■ Action item ■
Output the records below in full, word for word; pictures do not belong in it.

----

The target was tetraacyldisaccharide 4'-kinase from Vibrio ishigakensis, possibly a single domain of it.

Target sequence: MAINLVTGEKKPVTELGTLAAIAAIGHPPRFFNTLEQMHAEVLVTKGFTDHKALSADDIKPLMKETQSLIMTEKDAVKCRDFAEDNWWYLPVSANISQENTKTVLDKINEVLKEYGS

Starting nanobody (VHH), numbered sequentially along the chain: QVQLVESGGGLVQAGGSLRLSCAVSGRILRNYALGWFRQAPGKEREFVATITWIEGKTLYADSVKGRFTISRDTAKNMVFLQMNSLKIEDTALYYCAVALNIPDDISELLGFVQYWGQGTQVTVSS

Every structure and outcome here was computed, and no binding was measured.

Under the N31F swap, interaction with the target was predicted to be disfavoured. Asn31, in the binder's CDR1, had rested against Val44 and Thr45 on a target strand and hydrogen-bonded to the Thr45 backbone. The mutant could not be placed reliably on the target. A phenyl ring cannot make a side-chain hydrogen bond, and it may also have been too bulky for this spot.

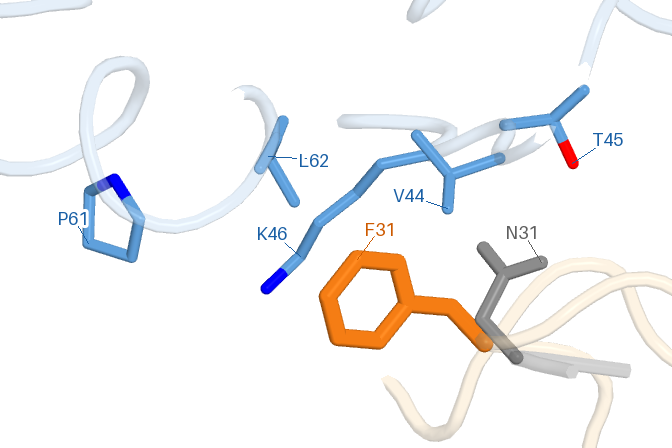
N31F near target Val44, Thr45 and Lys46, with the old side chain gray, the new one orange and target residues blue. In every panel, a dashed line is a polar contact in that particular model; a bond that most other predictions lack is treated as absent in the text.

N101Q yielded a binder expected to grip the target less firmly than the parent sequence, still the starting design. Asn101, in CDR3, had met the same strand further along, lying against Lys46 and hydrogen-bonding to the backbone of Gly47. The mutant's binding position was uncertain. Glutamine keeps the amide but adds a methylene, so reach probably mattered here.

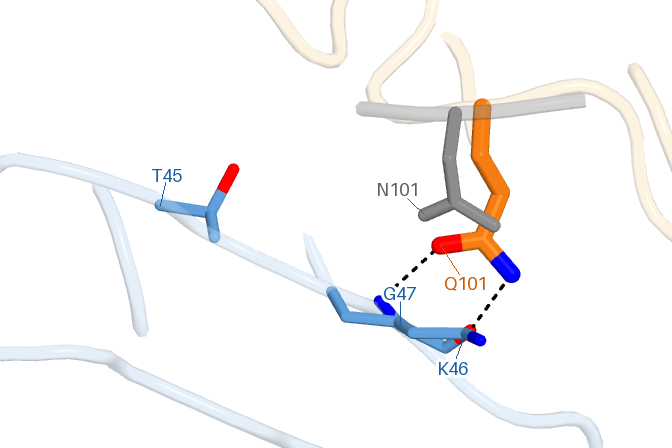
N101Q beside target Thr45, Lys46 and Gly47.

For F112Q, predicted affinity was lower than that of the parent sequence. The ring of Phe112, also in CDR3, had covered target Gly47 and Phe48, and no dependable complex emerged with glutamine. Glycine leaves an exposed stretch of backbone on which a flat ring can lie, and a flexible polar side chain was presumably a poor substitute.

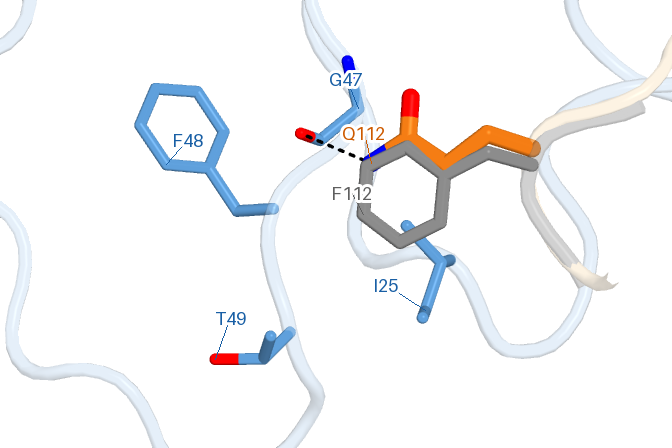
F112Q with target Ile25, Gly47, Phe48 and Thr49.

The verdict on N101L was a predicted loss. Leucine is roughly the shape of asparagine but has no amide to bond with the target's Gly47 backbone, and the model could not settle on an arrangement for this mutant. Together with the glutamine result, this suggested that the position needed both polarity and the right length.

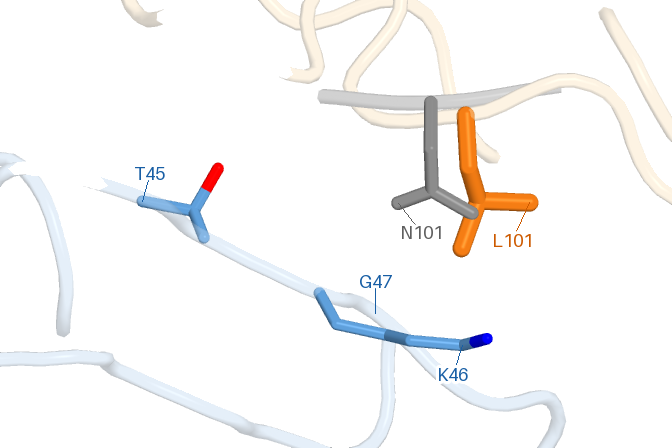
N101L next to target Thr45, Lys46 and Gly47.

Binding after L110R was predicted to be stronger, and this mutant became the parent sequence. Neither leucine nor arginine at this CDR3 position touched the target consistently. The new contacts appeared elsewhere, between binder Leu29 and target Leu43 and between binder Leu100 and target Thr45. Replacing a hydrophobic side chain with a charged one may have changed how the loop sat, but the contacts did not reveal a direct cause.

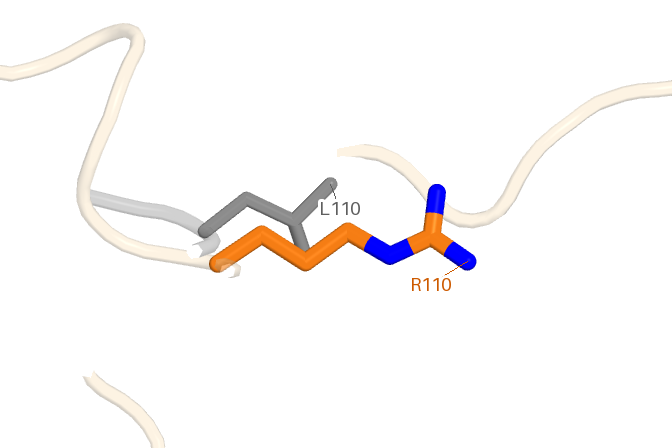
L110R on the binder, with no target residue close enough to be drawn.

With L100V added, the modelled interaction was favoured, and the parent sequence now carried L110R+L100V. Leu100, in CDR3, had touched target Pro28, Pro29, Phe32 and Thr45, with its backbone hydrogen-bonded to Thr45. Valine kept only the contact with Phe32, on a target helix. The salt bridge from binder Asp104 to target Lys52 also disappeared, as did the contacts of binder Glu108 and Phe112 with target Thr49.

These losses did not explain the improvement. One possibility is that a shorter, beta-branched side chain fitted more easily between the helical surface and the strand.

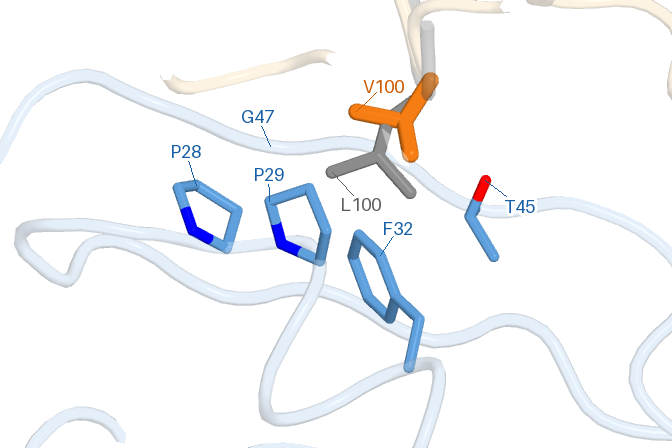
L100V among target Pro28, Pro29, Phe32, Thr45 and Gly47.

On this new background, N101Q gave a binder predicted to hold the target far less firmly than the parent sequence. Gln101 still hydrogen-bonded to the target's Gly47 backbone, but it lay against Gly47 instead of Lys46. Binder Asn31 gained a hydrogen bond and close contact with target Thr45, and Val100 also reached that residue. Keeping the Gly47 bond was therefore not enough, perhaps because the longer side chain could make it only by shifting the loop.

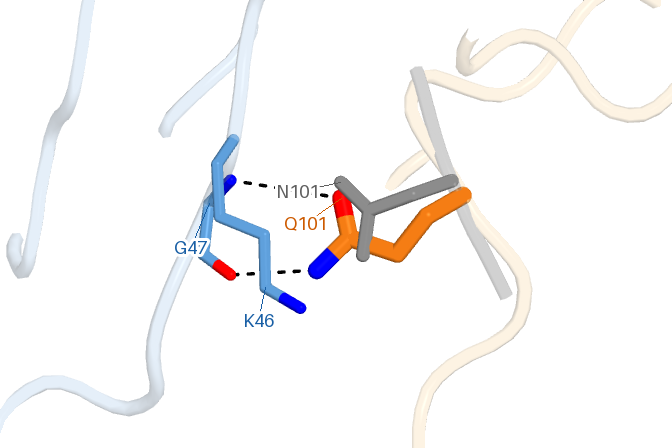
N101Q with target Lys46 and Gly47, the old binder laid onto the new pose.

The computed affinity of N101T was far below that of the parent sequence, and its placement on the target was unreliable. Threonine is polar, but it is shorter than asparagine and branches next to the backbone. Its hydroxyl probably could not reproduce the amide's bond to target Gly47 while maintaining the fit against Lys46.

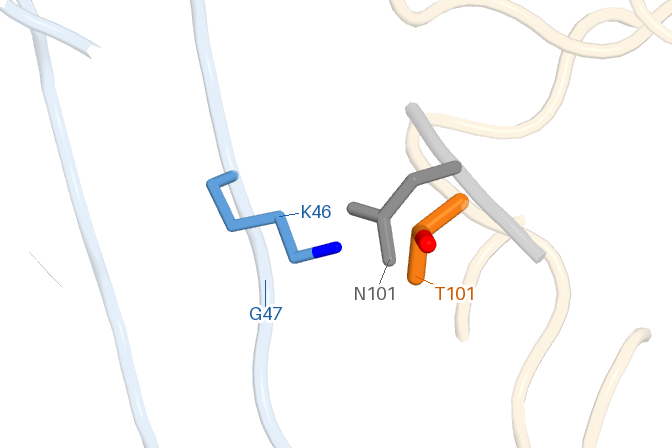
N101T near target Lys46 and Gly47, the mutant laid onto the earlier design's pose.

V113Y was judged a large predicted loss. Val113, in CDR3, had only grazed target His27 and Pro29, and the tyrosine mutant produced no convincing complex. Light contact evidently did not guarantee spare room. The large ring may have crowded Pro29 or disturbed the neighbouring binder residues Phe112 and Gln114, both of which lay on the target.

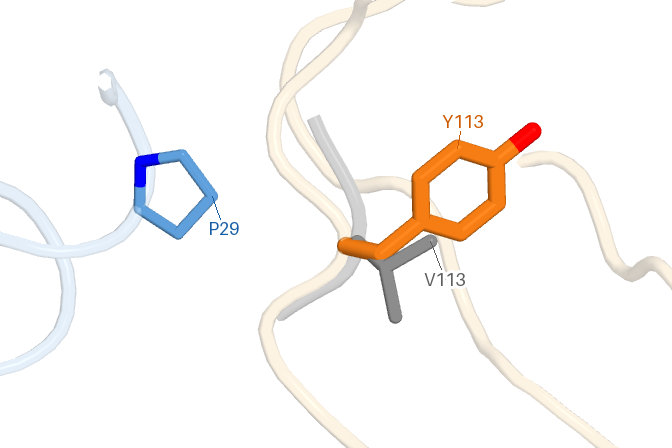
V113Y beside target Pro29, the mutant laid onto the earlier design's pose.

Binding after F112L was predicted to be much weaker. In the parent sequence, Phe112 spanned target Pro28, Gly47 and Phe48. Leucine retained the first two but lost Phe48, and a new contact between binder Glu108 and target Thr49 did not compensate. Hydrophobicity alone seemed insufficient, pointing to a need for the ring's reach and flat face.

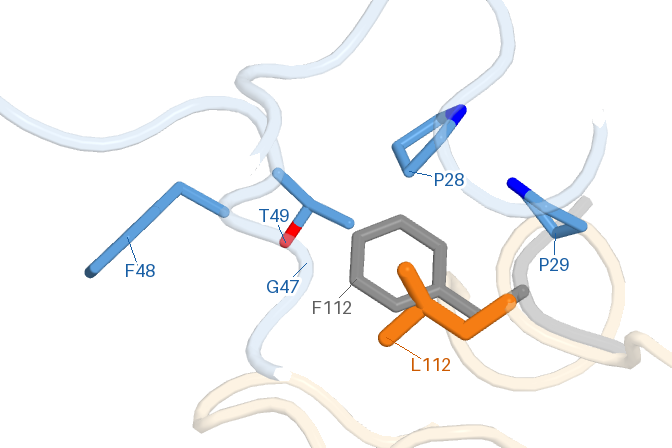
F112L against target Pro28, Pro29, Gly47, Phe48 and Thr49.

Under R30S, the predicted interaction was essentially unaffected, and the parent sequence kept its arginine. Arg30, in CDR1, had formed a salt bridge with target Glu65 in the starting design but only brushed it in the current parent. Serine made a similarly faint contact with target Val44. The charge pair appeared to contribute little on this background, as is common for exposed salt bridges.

----

■ Output for this exercise ■
The target was tetraacyldisaccharide 4'-kinase from Vibrio ishigakensis, possibly a single domain of it.

Target sequence: MAINLVTGEKKPVTELGTLAAIAAIGHPPRFFNTLEQMHAEVLVTKGFTDHKALSADDIKPLMKETQSLIMTEKDAVKCRDFAEDNWWYLPVSANISQENTKTVLDKINEVLKEYGS

Starting nanobody (VHH), numbered sequentially along the chain: QVQLVESGGGLVQAGGSLRLSCAVSGRILRNYALGWFRQAPGKEREFVATITWIEGKTLYADSVKGRFTISRDTAKNMVFLQMNSLKIEDTALYYCAVALNIPDDISELLGFVQYWGQGTQVTVSS

Every structure and outcome here was computed, and no binding was measured.

Under the N31F swap, interaction with the target was predicted to be disfavoured. Asn31, in the binder's CDR1, had rested against Val44 and Thr45 on a target strand and hydrogen-bonded to the Thr45 backbone. The mutant could not be placed reliably on the target. A phenyl ring cannot make a side-chain hydrogen bond, and it may also have been too bulky for this spot.

N31F near target Val44, Thr45 and Lys46, with the old side chain gray, the new one orange and target residues blue. In every panel, a dashed line is a polar contact in that particular model; a bond that most other predictions lack is treated as absent in the text.

N101Q yielded a binder expected to grip the target less firmly than the parent sequence, still the starting design. Asn101, in CDR3, had met the same strand further along, lying against Lys46 and hydrogen-bonding to the backbone of Gly47. The mutant's binding position was uncertain. Glutamine keeps the amide but adds a methylene, so reach probably mattered here.

N101Q beside target Thr45, Lys46 and Gly47.

For F112Q, predicted affinity was lower than that of the parent sequence. The ring of Phe112, also in CDR3, had covered target Gly47 and Phe48, and no dependable complex emerged with glutamine. Glycine leaves an exposed stretch of backbone on which a flat ring can lie, and a flexible polar side chain was presumably a poor substitute.

F112Q with target Ile25, Gly47, Phe48 and Thr49.

The verdict on N101L was a predicted loss. Leucine is roughly the shape of asparagine but has no amide to bond with the target's Gly47 backbone, and the model could not settle on an arrangement for this mutant. Together with the glutamine result, this suggested that the position needed both polarity and the right length.

N101L next to target Thr45, Lys46 and Gly47.

Binding after L110R was predicted to be stronger, and this mutant became the parent sequence. Neither leucine nor arginine at this CDR3 position touched the target consistently. The new contacts appeared elsewhere, between binder Leu29 and target Leu43 and between binder Leu100 and target Thr45. Replacing a hydrophobic side chain with a charged one may have changed how the loop sat, but the contacts did not reveal a direct cause.

L110R on the binder, with no target residue close enough to be drawn.

With L100V added, the modelled interaction was favoured, and the parent sequence now carried L110R+L100V. Leu100, in CDR3, had touched target Pro28, Pro29, Phe32 and Thr45, with its backbone hydrogen-bonded to Thr45. Valine kept only the contact with Phe32, on a target helix. The salt bridge from binder Asp104 to target Lys52 also disappeared, as did the contacts of binder Glu108 and Phe112 with target Thr49.

These losses did not explain the improvement. One possibility is that a shorter, beta-branched side chain fitted more easily between the helical surface and the strand.

L100V among target Pro28, Pro29, Phe32, Thr45 and Gly47.

On this new background, N101Q gave a binder predicted to hold the target far less firmly than the parent sequence. Gln101 still hydrogen-bonded to the target's Gly47 backbone, but it lay against Gly47 instead of Lys46. Binder Asn31 gained a hydrogen bond and close contact with target Thr45, and Val100 also reached that residue. Keeping the Gly47 bond was therefore not enough, perhaps because the longer side chain could make it only by shifting the loop.

N101Q with target Lys46 and Gly47, the old binder laid onto the new pose.

The computed affinity of N101T was far below that of the parent sequence, and its placement on the target was unreliable. Threonine is polar, but it is shorter than asparagine and branches next to the backbone. Its hydroxyl probably could not reproduce the amide's bond to target Gly47 while maintaining the fit against Lys46.

N101T near target Lys46 and Gly47, the mutant laid onto the earlier design's pose.

V113Y was judged a large predicted loss. Val113, in CDR3, had only grazed target His27 and Pro29, and the tyrosine mutant produced no convincing complex. Light contact evidently did not guarantee spare room. The large ring may have crowded Pro29 or disturbed the neighbouring binder residues Phe112 and Gln114, both of which lay on the target.

V113Y beside target Pro29, the mutant laid onto the earlier design's pose.

Binding after F112L was predicted to be much weaker. In the parent sequence, Phe112 spanned target Pro28, Gly47 and Phe48. Leucine retained the first two but lost Phe48, and a new contact between binder Glu108 and target Thr49 did not compensate. Hydrophobicity alone seemed insufficient, pointing to a need for the ring's reach and flat face.

F112L against target Pro28, Pro29, Gly47, Phe48 and Thr49.

Under R30S, the predicted interaction was essentially unaffected, and the parent sequence kept its arginine. Arg30, in CDR1, had formed a salt bridge with target Glu65 in the starting design but only brushed it in the current parent. Serine made a similarly faint contact with target Val44. The charge pair appeared to contribute little on this background, as is common for exposed salt bridges.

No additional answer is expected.